A: The key people who helped me during my comeback to tennis were my family and my coach. My family and my coach knew how difficult my relationship with tennis had been throughout my junior year, but they never pressured me to feel like I needed to come back for the high school season. Both my family and my coach made me very aware of the fact that they supported me with whatever I ended up choosing. Their biggest concern with the original possibility of me coming back to tennis was that they wanted me to enjoy it, and not be miserable when I stepped on court. Having their support throughout the process of coming back was vital, and I will be forever grateful for all the help they provided me.
Q: What were your goals for this season, and how did you feel about achieving a spot at state?
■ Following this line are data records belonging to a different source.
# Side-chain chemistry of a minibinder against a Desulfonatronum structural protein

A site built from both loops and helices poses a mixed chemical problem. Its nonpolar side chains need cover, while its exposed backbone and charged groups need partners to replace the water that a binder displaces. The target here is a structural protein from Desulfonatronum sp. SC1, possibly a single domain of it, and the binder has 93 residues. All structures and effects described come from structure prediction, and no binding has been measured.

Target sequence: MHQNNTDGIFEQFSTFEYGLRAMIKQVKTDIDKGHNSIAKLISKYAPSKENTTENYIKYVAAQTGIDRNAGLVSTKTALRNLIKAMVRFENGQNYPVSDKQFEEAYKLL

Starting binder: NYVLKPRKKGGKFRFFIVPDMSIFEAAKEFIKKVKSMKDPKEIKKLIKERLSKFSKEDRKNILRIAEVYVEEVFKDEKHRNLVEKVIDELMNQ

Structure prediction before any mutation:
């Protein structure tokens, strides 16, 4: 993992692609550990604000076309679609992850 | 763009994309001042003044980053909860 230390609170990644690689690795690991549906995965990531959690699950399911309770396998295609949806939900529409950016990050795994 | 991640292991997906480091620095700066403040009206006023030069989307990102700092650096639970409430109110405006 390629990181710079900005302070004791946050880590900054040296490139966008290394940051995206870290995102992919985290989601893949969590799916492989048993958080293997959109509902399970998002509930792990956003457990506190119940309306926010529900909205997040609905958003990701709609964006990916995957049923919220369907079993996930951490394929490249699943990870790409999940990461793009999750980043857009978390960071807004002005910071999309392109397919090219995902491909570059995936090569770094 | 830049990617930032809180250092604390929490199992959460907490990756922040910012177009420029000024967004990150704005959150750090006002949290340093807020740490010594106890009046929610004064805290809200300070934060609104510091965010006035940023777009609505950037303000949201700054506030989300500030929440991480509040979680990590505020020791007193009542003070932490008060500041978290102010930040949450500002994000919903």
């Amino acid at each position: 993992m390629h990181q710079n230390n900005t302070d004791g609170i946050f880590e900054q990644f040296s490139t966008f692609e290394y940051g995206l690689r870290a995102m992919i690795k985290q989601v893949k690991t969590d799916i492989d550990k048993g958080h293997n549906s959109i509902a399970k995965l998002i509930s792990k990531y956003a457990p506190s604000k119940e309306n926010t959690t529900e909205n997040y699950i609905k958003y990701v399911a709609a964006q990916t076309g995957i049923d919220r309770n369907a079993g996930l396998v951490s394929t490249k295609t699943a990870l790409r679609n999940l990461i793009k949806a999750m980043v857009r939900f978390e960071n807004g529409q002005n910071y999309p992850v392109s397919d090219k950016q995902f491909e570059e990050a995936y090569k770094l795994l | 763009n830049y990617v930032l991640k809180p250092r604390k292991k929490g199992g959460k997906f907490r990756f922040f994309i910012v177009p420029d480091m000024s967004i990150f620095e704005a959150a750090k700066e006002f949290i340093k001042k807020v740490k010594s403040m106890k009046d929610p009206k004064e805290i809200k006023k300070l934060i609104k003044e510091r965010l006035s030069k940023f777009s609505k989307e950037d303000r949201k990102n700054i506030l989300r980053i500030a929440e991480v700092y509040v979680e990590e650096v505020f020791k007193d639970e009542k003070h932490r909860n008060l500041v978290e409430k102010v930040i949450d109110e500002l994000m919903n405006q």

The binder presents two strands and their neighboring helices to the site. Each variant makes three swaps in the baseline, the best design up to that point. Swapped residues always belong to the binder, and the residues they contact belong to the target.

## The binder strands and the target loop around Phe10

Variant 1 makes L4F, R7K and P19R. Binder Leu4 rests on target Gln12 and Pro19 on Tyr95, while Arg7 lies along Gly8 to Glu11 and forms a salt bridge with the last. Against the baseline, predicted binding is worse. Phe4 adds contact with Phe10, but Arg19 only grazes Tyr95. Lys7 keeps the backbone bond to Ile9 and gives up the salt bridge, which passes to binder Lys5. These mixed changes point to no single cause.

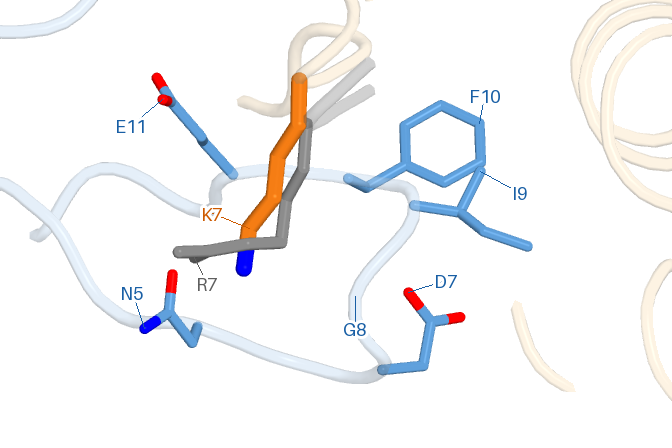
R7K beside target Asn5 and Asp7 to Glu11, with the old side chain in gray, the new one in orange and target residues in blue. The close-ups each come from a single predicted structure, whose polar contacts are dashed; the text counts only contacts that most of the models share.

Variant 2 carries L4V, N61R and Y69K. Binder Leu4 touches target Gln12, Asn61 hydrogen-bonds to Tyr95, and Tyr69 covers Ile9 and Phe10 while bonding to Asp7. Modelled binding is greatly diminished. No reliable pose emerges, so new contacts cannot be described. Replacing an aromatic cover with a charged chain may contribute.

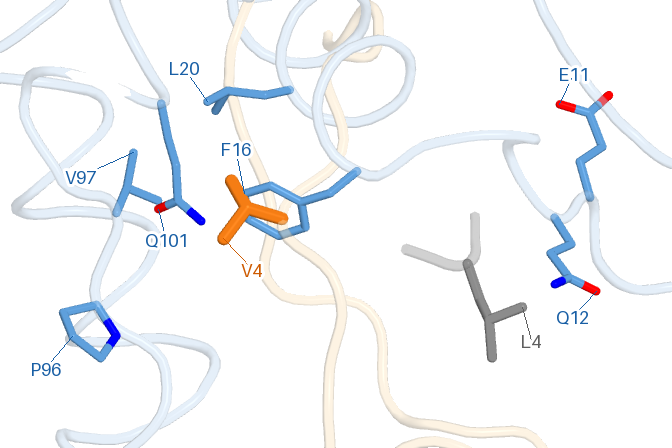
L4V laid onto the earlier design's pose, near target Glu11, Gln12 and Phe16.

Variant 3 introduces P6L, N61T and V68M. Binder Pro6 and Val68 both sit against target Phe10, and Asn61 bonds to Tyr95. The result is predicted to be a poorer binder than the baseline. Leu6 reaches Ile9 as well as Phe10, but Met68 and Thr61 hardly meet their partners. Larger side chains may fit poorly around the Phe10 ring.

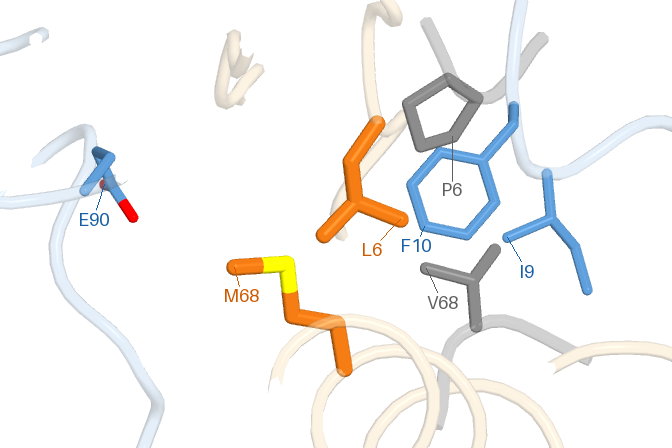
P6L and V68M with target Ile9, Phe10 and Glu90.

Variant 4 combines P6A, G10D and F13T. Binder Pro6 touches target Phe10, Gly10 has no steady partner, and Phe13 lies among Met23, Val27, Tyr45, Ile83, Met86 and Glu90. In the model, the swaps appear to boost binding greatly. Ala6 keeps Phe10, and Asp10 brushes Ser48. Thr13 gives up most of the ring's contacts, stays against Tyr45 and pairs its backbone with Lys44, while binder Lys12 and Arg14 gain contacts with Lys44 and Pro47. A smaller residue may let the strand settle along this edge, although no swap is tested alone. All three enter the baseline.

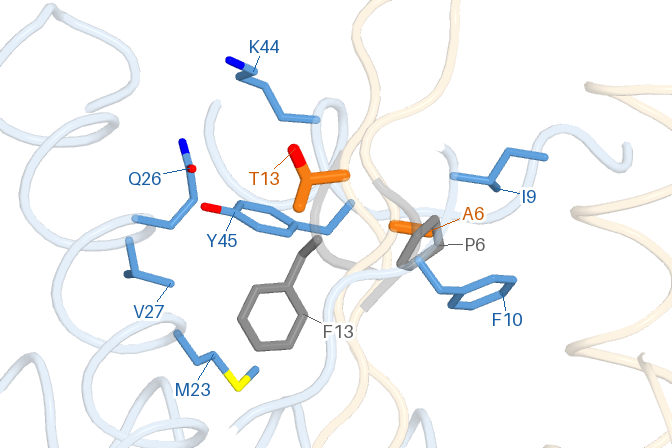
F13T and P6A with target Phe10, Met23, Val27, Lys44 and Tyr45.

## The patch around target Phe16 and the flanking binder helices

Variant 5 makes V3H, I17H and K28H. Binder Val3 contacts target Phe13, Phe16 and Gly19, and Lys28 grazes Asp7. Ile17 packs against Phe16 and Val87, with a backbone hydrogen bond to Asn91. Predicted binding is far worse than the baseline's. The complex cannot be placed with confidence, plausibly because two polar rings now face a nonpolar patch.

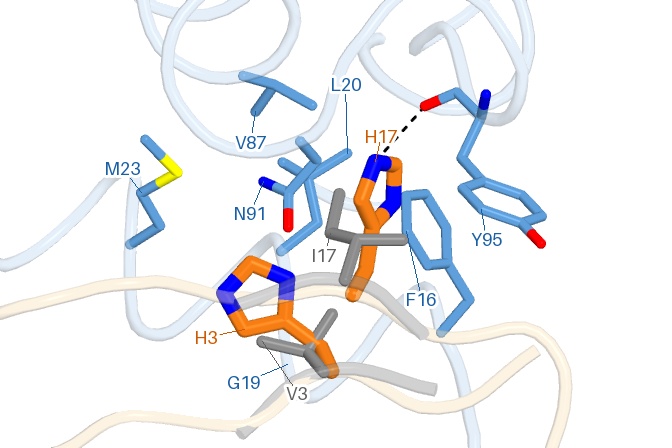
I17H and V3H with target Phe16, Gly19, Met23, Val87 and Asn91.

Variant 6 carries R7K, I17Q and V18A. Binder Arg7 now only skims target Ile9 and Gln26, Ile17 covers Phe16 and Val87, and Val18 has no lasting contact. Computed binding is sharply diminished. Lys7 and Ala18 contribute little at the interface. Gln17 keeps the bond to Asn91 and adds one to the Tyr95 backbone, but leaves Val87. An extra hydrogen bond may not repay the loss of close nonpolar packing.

A: My main goal for this season was to have fun, which sounds pretty easy. However, tennis had become something I hated doing for a long period. Coming back was not an easy decision because of the struggles I explained above, so I knew that I wanted to focus on enjoying my time since it was my last year on the team. Achieving a spot at state was such a bittersweet moment for me, as it was the last time I would be going to state (obviously I was still thrilled). I was beyond excited, especially since I had a ton of nerves the week going into sectionals. I had recently come off of a pretty tough loss at the conference tournament the week prior, so being able to turn things around was something I was proud of.
Q: What was it like competing at the state level, and how did it compare to your previous experiences in tennis?
A: Competing at the state level is no different than competing at a tiny tournament with barely any participants. I say that because it’s not supposed to be about the location, the number of players, or the popularity of the tournament, but instead, it should be about how you feel going into it. If you are in a good place mentally and physically, playing a match at state becomes no different than playing a random match on a Tuesday night. When thinking about my previous experiences in tennis, this year at State was completely different than my past few years of playing. I went into State with confidence and a strong mentality, which was something I never really did up until sectionals the week before. I have always struggled with believing in my abilities on the court, so going into State with a positive and confident mindset is what changed everything for me.
This season impacted me personally on the court because it gave me the confidence I dreamed of having since I was six years old. Being able to play some of the best matches of my tennis career within the last two weeks of my season gave me an overwhelming sense of pride and assurance in my game, as all of my tough losses paid off in the end. I was impacted off the court because of how differently I viewed tennis after my season was officially over. My relationship with tennis had finally been healed, after multiple years of losing motivation for it. Being able to take a step back and realize how far I had come in the past few months was eye-opening for me, and it made me realize how much appreciation I have for tennis. Although I have had some rough patches with the sport throughout my life, it has always been there for me in my lowest moments and I overlooked that for such a long period. My senior season will forever be engraved in my memory, as it made me realize just how much I had missed being out on the court.